Те, кто изучал пути Божьи со святыми, не разделят ее удивления. В наши дни досточтимый Кюре из Арса является одним из самых удивительных доказательств того, как Он изливает Свою мудрость на тех, кто считается и кто сам себя считает глупцами, не достойными того, чтобы быть в рядах людей. Но я забегаю вперед.

Ее встреча с отцом Павлом была первой целью на ее новом поприще, и с того момента, как Мэри достигла ее, она почувствовала уверенность, что ее безопасно доведут до конца.
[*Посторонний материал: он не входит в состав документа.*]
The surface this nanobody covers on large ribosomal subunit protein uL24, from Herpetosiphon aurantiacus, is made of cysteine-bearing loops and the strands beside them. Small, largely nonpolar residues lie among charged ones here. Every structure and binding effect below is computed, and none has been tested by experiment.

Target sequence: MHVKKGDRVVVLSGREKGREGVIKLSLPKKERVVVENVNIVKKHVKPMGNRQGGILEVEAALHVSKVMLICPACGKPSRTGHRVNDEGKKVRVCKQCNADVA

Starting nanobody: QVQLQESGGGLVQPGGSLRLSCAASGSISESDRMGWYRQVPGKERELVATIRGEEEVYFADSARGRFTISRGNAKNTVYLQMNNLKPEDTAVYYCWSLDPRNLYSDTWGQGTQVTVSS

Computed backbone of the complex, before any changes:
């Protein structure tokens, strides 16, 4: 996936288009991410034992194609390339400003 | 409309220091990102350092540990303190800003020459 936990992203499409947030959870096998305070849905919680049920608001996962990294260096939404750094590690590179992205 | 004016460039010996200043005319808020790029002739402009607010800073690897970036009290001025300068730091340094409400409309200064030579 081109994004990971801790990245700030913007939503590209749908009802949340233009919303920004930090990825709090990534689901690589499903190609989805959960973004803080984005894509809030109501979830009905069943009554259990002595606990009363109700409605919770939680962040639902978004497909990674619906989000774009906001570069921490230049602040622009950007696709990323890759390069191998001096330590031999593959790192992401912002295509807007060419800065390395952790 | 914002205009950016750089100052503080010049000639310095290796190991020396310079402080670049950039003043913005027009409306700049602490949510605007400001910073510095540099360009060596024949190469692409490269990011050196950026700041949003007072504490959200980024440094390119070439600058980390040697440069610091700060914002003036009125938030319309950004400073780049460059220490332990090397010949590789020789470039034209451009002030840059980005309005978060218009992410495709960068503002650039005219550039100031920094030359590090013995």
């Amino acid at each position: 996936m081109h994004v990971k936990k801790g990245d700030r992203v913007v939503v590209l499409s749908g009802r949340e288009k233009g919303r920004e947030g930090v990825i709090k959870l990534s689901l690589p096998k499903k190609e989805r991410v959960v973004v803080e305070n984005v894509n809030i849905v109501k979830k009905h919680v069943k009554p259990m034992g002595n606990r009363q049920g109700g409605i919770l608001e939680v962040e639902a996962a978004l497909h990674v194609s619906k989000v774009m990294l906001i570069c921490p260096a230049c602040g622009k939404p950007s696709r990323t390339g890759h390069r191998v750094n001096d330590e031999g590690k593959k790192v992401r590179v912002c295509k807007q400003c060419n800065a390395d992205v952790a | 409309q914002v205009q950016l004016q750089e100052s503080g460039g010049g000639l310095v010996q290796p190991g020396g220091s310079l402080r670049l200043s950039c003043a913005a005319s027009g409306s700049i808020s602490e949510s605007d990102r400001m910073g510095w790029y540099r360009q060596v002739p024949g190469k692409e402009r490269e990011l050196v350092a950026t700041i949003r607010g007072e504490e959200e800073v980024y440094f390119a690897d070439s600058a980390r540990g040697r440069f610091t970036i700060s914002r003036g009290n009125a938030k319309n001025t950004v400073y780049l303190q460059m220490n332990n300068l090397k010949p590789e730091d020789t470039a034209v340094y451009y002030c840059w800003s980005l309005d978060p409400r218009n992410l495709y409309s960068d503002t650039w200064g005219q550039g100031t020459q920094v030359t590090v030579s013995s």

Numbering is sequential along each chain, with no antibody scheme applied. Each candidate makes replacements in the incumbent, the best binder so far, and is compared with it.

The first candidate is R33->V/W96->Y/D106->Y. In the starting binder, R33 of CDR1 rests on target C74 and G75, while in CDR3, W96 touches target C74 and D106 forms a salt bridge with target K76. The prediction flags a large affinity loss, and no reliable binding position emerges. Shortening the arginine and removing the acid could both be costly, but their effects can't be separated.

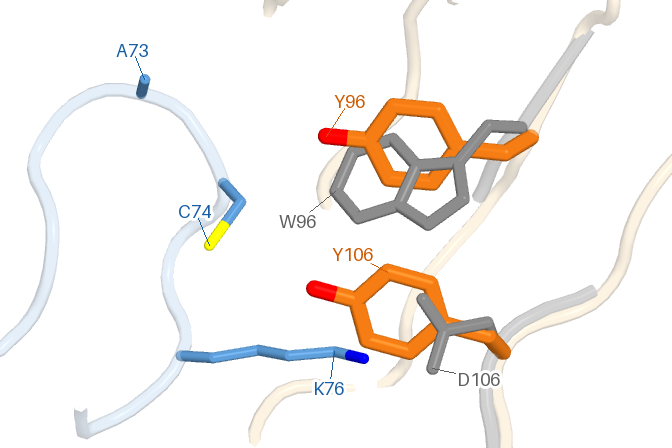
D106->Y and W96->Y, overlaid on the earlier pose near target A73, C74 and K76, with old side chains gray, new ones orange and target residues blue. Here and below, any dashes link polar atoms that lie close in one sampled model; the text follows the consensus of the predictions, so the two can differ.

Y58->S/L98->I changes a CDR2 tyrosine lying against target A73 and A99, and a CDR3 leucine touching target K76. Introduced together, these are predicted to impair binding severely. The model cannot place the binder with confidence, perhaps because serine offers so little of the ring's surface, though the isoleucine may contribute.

Те промежуточные этапы были не менее взволнованы многими внутренними испытаниями; сомнениями в искренности ее призвания; унынием относительно ее мужества продолжать нести крест, который она взяла на себя; опасениями, прежде всего, относительно того, в каком направлении лежал этот крест. Пока ее спасательная шлюпка готовилась, наполняла паруса и выходила из порта в безбрежное море отрешенности и всеобщей жертвы, она сидела, дрожа; рука на руле; глубокие воды вздымались под ней; ветер дул сурово и холодно; близкие волны разбивались брызгами ей в лицо, а буруны вдалеке ревели и выли, как разъяренные потоки. Впереди, и повсюду под этими пенящимися валами, были скалы; они учинили печальное опустошение многих храбрых маленьких лодок, которые вышли в море из того же порта, где она все еще металась — дома, с его укрывающей любовью и заботой; благочестия, достаточного, чтобы спасти любую благонамеренную душу; доброго примера, чтобы давать и брать; добрых дел в изобилии, и тело не перегружено аскезами против природы; не измождено до отчаяния; не раздражено голодом, холодом, бесконечными бдениями и столь же бесконечной молитвой. Это был хороший и безопасный порт, этот ее дом. Посмотрите, как пучина выбрасывает свою добычу со всех сторон! Обломки и рангоут, разбитые остатки смелых судов и безжизненные тела безрассудного экипажа повсюду разбросаны по водам. «Берегитесь!» — кричат они ей, пока она пересчитывает записи одну за другой. «Это ужасное море, и смелым должно быть сердце, и крепкой и железной должна быть лодка, которая искушает штормовое лоно. Мы пришли и погибли. Если бы мы никогда не покидали порт!»

Мэри никогда не спорила с бурей. Она падала к ногам Того, кто «спал внизу», и будила Его громким криком трепещущей веры: «Помоги мне, Учитель, или я погибаю!» — и буря утихала.

Но когда ветер и волны утихали, в тишине поднимался голос, сладкий и тихий, но более безжалостно ужасный для ее мужества, чем угрожающая ярость десяти тысяч штормов. Она была старшим и любимым ребенком своего отца; у нее был также брат и сестры, все нежно любимые, и кузены и друзья, лишь немногим менее дорогие; она была радостью и утешением для многих. Должна ли она уйти от них? Должна ли она оставить всю эту любовь и всю прелесть жизни навсегда?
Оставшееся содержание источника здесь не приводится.